_AIM OF THE TASK_
Give again the lines of the data from its first line through the line with "Computed backbone of". Change nothing.
····················
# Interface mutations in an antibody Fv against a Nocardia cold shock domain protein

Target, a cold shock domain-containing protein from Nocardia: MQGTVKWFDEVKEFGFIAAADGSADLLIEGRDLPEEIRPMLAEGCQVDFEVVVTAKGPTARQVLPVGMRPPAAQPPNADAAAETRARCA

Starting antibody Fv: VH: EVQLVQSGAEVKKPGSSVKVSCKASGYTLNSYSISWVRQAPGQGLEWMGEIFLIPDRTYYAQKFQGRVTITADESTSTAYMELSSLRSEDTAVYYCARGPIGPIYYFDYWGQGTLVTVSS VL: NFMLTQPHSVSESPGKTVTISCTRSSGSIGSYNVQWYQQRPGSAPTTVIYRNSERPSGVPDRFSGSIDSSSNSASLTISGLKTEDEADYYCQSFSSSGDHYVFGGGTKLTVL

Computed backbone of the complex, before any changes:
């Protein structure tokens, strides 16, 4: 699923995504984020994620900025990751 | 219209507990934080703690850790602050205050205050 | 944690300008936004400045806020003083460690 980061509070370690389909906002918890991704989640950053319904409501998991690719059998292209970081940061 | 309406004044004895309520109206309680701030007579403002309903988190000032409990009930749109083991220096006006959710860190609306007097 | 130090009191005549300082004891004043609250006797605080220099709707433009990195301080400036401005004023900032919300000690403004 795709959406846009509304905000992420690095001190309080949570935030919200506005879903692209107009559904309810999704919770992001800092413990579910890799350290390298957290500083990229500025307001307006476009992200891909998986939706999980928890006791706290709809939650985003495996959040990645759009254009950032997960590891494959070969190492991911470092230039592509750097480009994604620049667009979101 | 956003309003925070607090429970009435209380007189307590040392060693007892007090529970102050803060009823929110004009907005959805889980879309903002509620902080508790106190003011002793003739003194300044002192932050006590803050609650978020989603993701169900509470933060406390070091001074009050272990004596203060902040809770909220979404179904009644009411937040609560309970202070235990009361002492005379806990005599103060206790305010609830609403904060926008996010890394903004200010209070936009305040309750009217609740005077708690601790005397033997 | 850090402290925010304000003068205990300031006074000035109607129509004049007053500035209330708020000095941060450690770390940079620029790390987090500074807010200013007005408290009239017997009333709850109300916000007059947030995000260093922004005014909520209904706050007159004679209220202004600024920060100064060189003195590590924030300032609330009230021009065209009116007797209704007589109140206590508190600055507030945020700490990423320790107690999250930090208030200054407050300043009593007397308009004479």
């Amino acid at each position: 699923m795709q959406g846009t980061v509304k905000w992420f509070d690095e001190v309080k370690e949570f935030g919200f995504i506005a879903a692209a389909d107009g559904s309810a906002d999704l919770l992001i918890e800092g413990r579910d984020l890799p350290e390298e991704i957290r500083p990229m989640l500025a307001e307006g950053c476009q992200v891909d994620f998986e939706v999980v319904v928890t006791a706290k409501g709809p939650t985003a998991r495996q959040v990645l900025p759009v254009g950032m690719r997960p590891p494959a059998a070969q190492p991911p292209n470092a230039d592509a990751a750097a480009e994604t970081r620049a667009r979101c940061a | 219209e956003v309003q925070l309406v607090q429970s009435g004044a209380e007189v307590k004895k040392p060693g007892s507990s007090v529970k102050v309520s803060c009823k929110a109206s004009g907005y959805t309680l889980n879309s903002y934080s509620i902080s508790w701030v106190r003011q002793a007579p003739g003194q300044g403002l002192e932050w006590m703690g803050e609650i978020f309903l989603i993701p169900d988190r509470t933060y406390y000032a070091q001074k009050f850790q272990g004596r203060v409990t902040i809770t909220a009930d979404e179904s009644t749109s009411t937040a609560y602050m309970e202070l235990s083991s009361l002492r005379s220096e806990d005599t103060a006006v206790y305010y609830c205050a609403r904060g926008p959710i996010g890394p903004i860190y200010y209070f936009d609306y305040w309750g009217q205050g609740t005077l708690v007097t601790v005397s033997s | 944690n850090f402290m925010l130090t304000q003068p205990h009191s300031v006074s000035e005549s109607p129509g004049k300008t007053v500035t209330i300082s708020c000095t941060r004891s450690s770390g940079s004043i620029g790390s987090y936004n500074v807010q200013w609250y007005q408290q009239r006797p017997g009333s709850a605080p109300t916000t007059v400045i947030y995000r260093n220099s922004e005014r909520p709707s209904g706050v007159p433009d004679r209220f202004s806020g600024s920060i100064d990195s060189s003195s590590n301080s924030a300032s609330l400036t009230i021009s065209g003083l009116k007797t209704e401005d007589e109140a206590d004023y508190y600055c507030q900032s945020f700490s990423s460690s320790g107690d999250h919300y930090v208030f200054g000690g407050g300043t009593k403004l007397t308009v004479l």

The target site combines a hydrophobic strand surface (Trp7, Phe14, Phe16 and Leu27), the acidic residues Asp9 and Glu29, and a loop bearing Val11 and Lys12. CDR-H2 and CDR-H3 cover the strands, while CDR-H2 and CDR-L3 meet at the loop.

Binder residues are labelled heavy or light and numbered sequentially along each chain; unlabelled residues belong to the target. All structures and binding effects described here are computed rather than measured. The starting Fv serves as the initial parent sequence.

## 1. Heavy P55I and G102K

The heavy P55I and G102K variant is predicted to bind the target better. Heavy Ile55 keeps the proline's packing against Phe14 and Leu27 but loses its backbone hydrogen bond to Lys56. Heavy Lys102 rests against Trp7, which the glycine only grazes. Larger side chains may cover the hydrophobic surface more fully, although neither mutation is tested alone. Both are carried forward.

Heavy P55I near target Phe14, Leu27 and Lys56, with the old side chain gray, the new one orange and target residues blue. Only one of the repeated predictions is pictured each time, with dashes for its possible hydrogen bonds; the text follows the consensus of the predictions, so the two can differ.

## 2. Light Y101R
····················
_RESULT OF THIS TASK_
# Interface mutations in an antibody Fv against a Nocardia cold shock domain protein

Target, a cold shock domain-containing protein from Nocardia: MQGTVKWFDEVKEFGFIAAADGSADLLIEGRDLPEEIRPMLAEGCQVDFEVVVTAKGPTARQVLPVGMRPPAAQPPNADAAAETRARCA

Starting antibody Fv: VH: EVQLVQSGAEVKKPGSSVKVSCKASGYTLNSYSISWVRQAPGQGLEWMGEIFLIPDRTYYAQKFQGRVTITADESTSTAYMELSSLRSEDTAVYYCARGPIGPIYYFDYWGQGTLVTVSS VL: NFMLTQPHSVSESPGKTVTISCTRSSGSIGSYNVQWYQQRPGSAPTTVIYRNSERPSGVPDRFSGSIDSSSNSASLTISGLKTEDEADYYCQSFSSSGDHYVFGGGTKLTVL

Computed backbone of the complex, before any changes:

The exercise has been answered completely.